第3話 掘っ立て小屋

間隔が二〜三メートルほどある手頃な幅の木にハンモックの両端をくくりつける。


あの後いろいろ試して見たところ、クラッシュもビルドも部分的にできることが分かった。


もちろん魔力と素材は消費するのだが、作り直すよりは魔力を節約できるし、細かい部分を調整しやすい。さすがは魔法の世界。


ハンモックも木に固定する部分は強度を上げ、ちぎれないように改良してみた。


それでも素材の質は変わらないので、八十キロほどの体重があった前世の自分ではこのハンモックに乗れなかったであろう。今世の体はスリム(やつれてる?)なので助かった。


「よいしょ」


ほうほう、これはなかなかいいですぞ。


少し固くてギシギシするものの、この手作り感がいい味を出している。安定するまでバランスを取るのが難しそう。これは体幹が鍛えられそうだ。

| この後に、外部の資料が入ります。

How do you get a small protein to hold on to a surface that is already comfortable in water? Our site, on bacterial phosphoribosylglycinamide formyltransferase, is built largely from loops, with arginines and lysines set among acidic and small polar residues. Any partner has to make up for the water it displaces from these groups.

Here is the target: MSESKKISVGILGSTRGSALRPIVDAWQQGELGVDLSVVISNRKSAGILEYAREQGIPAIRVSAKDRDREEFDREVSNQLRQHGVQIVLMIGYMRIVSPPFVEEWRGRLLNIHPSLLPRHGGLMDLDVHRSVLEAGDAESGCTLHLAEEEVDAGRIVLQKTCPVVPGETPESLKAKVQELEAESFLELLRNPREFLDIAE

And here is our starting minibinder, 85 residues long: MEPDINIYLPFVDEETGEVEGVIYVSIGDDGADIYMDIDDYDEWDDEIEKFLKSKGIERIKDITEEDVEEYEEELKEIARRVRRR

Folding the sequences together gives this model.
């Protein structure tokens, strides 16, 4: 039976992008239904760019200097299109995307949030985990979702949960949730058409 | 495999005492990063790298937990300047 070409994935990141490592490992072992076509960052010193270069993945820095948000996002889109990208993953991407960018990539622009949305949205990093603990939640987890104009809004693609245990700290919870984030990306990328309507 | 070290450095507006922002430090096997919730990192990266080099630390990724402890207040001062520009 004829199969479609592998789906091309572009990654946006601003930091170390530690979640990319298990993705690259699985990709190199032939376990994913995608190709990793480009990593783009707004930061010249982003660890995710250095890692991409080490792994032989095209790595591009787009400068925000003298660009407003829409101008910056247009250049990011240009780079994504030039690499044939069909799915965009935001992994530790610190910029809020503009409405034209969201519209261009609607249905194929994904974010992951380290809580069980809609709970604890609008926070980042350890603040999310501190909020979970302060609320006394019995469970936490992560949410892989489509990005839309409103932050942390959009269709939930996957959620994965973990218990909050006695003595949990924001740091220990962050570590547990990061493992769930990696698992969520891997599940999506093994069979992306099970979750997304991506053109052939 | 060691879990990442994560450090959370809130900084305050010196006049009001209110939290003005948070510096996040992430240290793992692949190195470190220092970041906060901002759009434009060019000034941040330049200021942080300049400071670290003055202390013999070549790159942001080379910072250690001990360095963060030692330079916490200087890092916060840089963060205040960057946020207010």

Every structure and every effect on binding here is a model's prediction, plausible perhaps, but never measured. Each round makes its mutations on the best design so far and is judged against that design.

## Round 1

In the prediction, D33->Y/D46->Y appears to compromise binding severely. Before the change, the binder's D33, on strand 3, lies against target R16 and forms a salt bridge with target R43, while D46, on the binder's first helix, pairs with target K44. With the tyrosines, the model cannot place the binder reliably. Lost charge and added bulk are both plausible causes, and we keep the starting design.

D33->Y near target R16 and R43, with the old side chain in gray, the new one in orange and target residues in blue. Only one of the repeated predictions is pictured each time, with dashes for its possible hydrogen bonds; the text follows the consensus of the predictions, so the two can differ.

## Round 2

ハンモックが出来ただけで一気にアウトドア感がでた。こうして横になって揺られているとすぐに眠くなってしまうな。


さて、次は何を作ろう。


椅子とかテーブルも欲しいし、テントも欲しい。でも、ここで野宿するとなったらまず必要なのは雨風や外敵から身を守るための小屋かな。


家と言いたいところだけど、最初からハードルを上げすぎると挫折するのが目に見えているので無理はしない。何事も一歩一歩コツコツとね。

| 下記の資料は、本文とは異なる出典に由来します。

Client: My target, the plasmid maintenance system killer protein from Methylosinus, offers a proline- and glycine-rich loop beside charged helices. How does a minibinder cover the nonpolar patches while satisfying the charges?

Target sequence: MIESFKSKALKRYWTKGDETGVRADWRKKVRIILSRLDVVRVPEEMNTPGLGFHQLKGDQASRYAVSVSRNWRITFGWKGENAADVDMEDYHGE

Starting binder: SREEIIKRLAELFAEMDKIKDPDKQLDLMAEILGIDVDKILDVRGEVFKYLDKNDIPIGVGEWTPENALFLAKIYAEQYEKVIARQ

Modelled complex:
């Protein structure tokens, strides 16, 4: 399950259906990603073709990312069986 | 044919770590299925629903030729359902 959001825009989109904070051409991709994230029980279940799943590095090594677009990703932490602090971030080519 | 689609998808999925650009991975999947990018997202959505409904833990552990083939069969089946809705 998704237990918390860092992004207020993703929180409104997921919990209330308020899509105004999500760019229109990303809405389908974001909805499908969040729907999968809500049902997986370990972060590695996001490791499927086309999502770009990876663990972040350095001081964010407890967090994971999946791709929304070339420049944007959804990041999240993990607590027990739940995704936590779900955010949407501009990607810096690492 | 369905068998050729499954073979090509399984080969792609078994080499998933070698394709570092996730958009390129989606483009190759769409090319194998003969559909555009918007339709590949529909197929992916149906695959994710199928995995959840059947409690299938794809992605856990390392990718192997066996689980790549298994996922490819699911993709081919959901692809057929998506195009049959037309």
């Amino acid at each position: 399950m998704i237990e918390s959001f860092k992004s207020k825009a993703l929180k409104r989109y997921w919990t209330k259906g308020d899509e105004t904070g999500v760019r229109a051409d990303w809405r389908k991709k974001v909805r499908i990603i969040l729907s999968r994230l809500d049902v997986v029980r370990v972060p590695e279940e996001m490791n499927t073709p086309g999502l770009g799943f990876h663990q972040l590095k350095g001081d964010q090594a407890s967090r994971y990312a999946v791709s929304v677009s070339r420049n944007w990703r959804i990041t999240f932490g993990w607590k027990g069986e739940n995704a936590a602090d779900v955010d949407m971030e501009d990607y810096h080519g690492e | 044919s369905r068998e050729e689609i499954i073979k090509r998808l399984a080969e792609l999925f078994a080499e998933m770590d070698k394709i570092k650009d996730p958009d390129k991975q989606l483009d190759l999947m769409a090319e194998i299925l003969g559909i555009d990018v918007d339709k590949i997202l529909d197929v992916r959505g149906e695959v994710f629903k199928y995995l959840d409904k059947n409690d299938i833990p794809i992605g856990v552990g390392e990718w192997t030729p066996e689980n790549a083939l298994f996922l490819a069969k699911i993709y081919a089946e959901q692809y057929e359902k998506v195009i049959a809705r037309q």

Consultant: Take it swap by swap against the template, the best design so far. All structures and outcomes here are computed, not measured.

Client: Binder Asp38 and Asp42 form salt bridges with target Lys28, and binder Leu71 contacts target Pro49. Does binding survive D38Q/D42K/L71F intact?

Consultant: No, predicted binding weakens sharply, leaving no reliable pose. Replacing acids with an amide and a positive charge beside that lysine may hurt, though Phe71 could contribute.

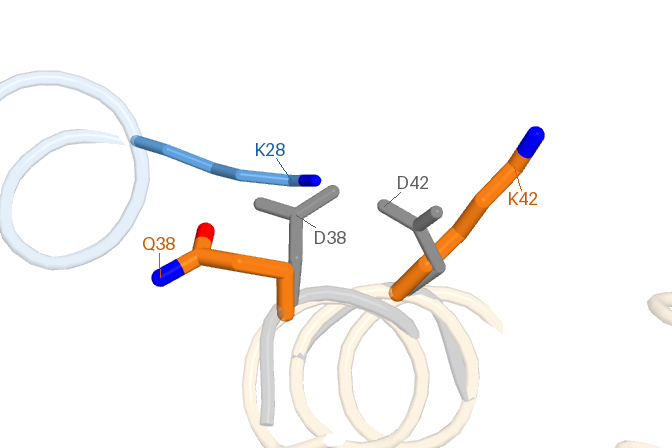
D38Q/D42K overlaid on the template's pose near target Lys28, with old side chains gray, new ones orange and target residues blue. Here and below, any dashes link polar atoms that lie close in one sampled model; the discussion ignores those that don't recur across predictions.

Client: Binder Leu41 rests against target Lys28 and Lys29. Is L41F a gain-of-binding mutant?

早速、近くの木に触れてクラッシュと念じてみる。が、何も起きない。


「できないか」


大きさに制限でもあるのかな?

それとも魔力が足りない?


とりあえず、もう少し辺りを散策して素材を探してみよう。ついでに水と食料も。


この世界に四季があるのか分からないが、今は気温も湿度もほどよいので、とても過ごしやすい。


これが真夏や真冬だったら過酷さが尋常じゃなかっただろう。たまたまなのか、それとも転生者への配慮なのか。


俺はハンモックからゆっくりと降り、左右を見渡す。太陽の位置からすると今は昼過ぎくらいのはず。暗くなるにはまだ時間がある。


倒木でもあればとりあえず収納して持ち帰るんだけどな。


ログハウスとまではいかないまでも掘っ立て小屋くらいは今のうちに作っておきたい。


と思っていたのだが、小一時間歩いてみてもそんな期待とは裏腹に見慣れた景色が続くばかり。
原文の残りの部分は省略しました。